不过西方的西方哲学里的一些思想也还是挺发人深思的。所以一下是《苏菲的世界》的一些摘录,还有我自己一点点的愚见。
她居然不知道自己是谁,这不是太奇怪啦吗?她也没有一点权利选择自己的长相,这不是太不合理了吗?这些事情都是她不得不接受的。也许她可以选择交什么朋友,但却不能选择自己要成为什么人。她甚至不曾选择要做人。(有一天吃饭的时候,我们聊起了生孩子的问题,妈妈说,其实我一直很想第一胎就生一个儿子的,谁知道生了个女儿。那时候,我是有点心里不舒服,可是想一下,我们一开始就没有选择的权利,我没有选择来不来到这个世界的自由,妈妈也没有决定这胎是男还是女的自由,可能我不该来到这里,可是我却是来到了,那就要负起那individual responsibility-------necessary fiction. 我也不怪妈妈,毕竟我们都没有选择的自由,我能理解。)

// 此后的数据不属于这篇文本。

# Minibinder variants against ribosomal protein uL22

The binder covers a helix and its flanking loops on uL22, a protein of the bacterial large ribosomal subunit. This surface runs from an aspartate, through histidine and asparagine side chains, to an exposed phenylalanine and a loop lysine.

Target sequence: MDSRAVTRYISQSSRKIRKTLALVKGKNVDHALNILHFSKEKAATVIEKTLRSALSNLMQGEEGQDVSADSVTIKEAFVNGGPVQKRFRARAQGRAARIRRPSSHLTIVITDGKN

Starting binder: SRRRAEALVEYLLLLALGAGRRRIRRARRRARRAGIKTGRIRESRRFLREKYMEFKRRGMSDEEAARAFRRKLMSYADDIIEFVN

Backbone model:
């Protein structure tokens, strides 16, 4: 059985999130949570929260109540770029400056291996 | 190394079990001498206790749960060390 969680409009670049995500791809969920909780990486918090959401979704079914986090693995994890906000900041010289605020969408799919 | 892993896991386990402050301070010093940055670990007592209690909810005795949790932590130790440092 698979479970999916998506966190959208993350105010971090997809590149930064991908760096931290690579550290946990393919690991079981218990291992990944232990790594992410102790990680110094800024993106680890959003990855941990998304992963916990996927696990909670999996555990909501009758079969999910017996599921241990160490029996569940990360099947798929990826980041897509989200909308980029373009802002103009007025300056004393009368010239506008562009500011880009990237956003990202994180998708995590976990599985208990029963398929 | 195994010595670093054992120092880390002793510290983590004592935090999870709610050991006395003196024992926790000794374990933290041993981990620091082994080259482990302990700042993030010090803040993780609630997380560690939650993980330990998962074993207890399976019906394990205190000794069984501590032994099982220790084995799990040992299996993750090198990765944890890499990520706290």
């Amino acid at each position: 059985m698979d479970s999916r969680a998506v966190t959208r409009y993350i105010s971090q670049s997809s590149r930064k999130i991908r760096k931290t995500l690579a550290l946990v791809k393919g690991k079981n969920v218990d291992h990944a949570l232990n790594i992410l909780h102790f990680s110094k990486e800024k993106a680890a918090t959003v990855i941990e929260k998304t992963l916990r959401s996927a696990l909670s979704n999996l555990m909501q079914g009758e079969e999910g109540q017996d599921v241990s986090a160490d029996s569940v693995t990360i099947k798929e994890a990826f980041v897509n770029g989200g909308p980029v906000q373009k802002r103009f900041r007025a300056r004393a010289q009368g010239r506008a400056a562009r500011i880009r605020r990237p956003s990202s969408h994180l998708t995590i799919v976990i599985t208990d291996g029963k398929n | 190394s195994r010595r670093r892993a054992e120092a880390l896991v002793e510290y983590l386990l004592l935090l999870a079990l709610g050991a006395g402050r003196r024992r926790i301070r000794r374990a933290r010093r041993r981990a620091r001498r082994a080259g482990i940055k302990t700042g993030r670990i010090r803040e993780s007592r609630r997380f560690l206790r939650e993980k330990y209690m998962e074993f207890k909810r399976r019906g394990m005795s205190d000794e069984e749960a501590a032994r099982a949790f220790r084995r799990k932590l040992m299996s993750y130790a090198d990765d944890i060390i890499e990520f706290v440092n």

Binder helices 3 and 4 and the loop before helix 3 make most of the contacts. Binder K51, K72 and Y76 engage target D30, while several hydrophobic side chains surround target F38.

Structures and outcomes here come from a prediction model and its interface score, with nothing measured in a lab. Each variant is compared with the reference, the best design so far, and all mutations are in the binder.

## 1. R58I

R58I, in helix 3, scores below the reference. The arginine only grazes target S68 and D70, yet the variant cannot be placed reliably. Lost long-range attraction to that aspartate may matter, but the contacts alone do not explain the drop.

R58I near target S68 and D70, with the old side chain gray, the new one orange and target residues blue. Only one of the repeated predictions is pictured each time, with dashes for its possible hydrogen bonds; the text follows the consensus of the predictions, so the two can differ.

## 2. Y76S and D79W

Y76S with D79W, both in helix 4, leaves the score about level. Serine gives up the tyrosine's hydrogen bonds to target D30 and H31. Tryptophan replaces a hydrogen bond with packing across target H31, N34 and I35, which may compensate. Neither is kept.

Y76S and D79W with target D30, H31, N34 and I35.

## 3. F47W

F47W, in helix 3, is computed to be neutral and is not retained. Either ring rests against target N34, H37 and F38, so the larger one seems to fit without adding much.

唯有清晰地意识到有一天她终将死去,她才能够体会活在世上是多么美好。这两件事就像钱币的正反两面,被她不断翻来转去,当一面变得更大、更清晰时,另外一面也随之变得大而清晰。生与死正式一枚钱币的正反两面。如果你没有意识到人终将死去,就不能体会活着的滋味。(这让我想起莎士比亚的悲剧,他们的悲剧就悲在剧本最后一幕那悲壮的一死,原来想通过死表达生的意义。可是中国的悲剧则不然,可能是受儒家思想的影响吧,孔子表态过,不知生,焉知死。)
当旱灾发生时,人们便思索天空之所以不下雨的原因,是因为巨人们偷了索尔的锤子吗?
也许这则神话之缘起,是人们试图解释一年中季节更替的现象:冬天时大自然死亡,是因为索尔的铁锤被偷到约腾河,但是到春天是索尔便将它取回。如此这般,神话的作用便是为人们不了解的事物寻求一个解释。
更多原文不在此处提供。